‘The queen does the crossword every morning and it keeps her brain sharp.” Now, I don’t know if that is a statement that appears in exam papers under the heading: True or false. It is something I’d been told as a child by my royalist grandma, who had pictures of Queen Elizabeth with her then young husband, the Duke of Edinburgh, hanging on the sitting room walls. I mean, the queen was young in the pictures, too.

The correct pronunciation of Edinburgh was also drilled into my head — just in case I bumped into the Duke himself at some later date. To address him as the Duke of Edin-berg was a faux pas to be avoided at all costs.
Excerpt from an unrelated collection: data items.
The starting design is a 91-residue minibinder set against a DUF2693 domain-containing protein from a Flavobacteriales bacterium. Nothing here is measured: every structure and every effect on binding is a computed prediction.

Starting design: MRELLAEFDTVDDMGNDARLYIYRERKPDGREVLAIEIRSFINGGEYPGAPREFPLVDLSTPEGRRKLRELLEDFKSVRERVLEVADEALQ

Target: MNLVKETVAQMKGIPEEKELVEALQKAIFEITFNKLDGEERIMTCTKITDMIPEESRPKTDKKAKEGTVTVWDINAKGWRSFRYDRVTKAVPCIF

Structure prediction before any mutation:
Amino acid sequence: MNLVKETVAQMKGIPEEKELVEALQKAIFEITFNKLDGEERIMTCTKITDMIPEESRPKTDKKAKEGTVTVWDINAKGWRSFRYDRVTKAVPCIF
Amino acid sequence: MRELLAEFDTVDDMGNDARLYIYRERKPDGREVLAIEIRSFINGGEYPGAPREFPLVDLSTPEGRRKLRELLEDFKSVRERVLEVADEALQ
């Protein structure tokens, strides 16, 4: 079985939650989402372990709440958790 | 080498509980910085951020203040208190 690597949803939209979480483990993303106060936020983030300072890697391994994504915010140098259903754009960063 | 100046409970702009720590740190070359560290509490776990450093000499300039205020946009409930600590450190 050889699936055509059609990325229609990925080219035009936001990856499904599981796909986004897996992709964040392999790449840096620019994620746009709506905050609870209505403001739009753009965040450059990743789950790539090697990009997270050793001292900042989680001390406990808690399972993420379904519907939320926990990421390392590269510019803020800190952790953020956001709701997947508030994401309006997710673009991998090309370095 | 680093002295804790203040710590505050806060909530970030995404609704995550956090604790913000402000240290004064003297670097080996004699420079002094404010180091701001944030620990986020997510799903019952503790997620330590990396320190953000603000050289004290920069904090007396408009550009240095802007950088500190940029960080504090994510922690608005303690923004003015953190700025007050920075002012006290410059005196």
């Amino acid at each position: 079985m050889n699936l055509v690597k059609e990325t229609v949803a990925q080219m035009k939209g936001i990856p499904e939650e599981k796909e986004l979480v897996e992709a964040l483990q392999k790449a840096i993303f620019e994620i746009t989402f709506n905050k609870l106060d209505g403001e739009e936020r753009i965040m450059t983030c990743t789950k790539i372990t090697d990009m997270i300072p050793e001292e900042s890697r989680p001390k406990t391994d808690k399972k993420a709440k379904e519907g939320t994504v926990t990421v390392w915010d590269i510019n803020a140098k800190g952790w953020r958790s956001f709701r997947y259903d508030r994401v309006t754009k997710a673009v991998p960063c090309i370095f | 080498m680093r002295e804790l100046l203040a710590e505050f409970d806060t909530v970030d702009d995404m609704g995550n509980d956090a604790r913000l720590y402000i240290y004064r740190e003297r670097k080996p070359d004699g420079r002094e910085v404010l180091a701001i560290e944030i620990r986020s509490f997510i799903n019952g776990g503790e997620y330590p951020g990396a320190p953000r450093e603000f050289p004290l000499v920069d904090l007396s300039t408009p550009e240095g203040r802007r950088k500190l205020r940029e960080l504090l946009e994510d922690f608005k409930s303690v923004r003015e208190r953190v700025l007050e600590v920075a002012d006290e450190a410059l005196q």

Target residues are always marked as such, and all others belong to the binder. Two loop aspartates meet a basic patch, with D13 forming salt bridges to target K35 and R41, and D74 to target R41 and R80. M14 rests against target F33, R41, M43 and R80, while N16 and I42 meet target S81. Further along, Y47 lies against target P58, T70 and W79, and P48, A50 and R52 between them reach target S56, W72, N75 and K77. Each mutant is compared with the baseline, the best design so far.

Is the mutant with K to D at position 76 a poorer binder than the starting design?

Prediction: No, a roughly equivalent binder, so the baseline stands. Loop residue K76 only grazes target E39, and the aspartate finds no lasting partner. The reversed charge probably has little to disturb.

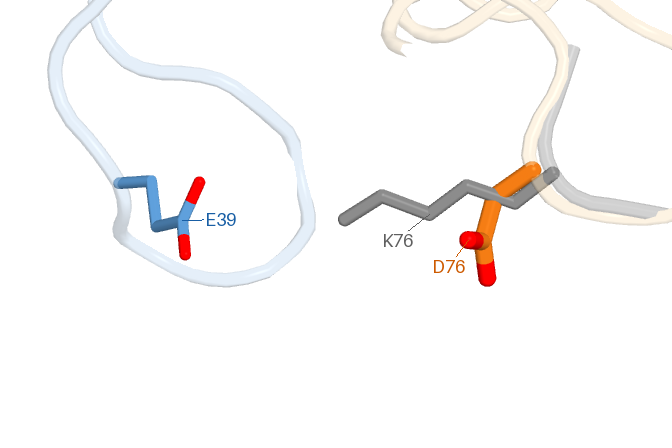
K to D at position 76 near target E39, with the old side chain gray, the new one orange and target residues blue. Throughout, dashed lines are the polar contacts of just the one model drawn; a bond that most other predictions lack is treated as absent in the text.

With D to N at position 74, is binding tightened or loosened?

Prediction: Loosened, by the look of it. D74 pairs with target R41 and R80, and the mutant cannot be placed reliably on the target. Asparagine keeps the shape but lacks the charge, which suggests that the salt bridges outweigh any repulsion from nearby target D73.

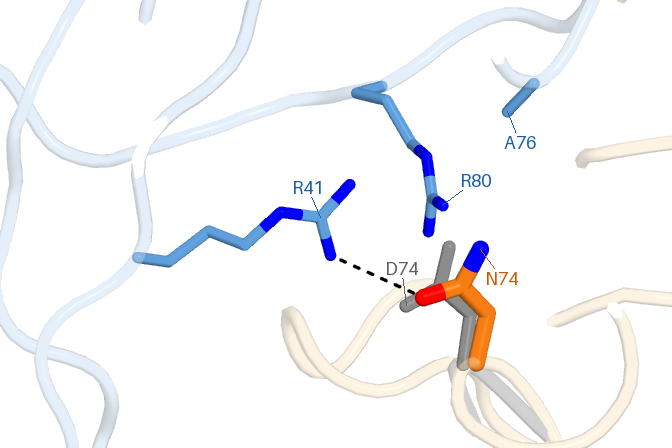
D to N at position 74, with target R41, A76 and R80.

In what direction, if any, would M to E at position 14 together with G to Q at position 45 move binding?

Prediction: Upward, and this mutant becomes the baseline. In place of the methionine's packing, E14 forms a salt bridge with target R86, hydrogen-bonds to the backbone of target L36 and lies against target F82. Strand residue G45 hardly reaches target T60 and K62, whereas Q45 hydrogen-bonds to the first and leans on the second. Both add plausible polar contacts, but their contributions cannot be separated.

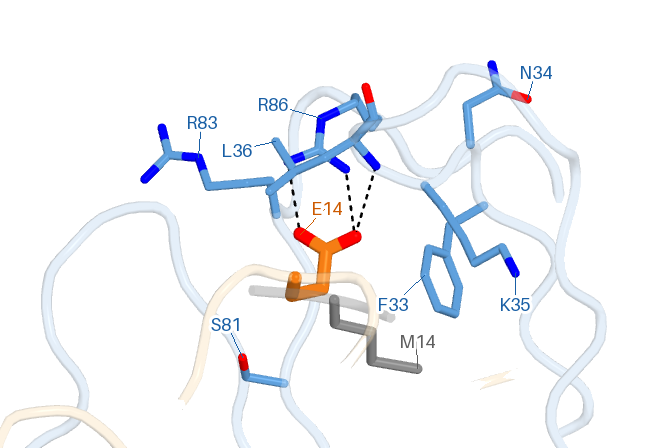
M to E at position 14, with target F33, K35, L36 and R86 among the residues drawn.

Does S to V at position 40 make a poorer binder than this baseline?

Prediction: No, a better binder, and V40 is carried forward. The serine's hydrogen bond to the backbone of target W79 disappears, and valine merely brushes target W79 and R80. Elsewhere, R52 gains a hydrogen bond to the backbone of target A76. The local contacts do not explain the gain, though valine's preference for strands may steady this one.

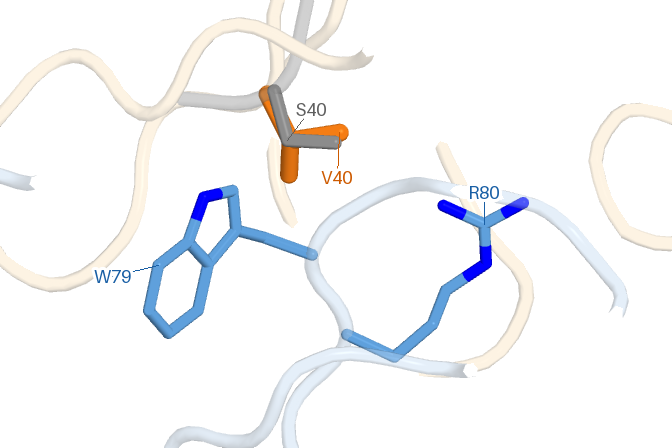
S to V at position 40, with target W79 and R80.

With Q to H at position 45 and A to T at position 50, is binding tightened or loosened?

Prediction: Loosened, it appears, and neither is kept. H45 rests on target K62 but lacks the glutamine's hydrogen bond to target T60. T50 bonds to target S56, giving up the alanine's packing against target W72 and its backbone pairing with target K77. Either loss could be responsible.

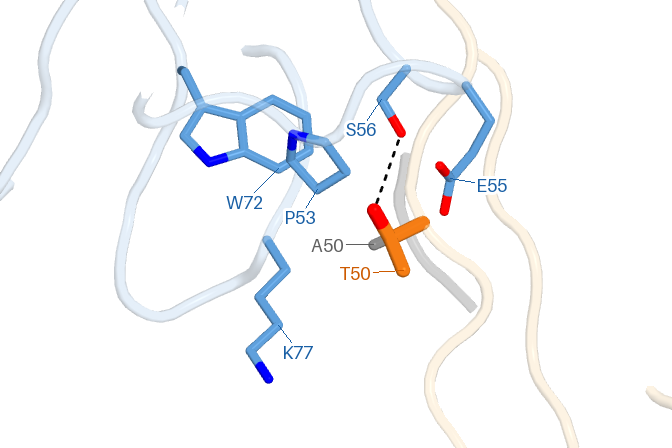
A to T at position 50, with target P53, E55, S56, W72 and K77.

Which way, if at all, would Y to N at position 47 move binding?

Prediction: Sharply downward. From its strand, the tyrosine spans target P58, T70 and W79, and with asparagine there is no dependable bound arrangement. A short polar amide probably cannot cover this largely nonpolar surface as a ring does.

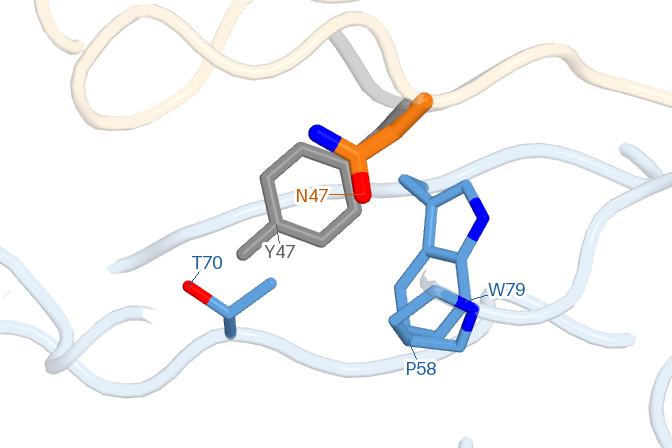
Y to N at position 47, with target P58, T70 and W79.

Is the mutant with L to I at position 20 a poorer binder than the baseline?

Anyhow, fast forward to six decades later and I still have no idea if Her Majesty really does, upon waking, peel open the Times and pick up her royal pencil to fill in the grid. To be even more truthful, I don’t know if she does the cryptic at all. Maybe it’s the quick crossword she has a go at. I never thought to ask, because when you’re four or five years old, you do as you’re told, especially if the queen is held up to you as a yardstick.

Not that I was given crosswords to solve as a child. It was multiplication tables that were rammed into my head-in-the-clouds head every morning. But every time I got some of the trickier ones right — my grandpa used to quiz me on my tables, choosing randomly — I felt like good Queen Elizabeth after a successful completion of the crossword grid.

Seven times eight and nine times six were two frequent trip-uppers. I lost count of the number of times I fell flat trying to figure their answer correctly. Ironically, for all the devoted drilling by my grandparents, it’s not to the mathematics tables that I turned, but to the crossword.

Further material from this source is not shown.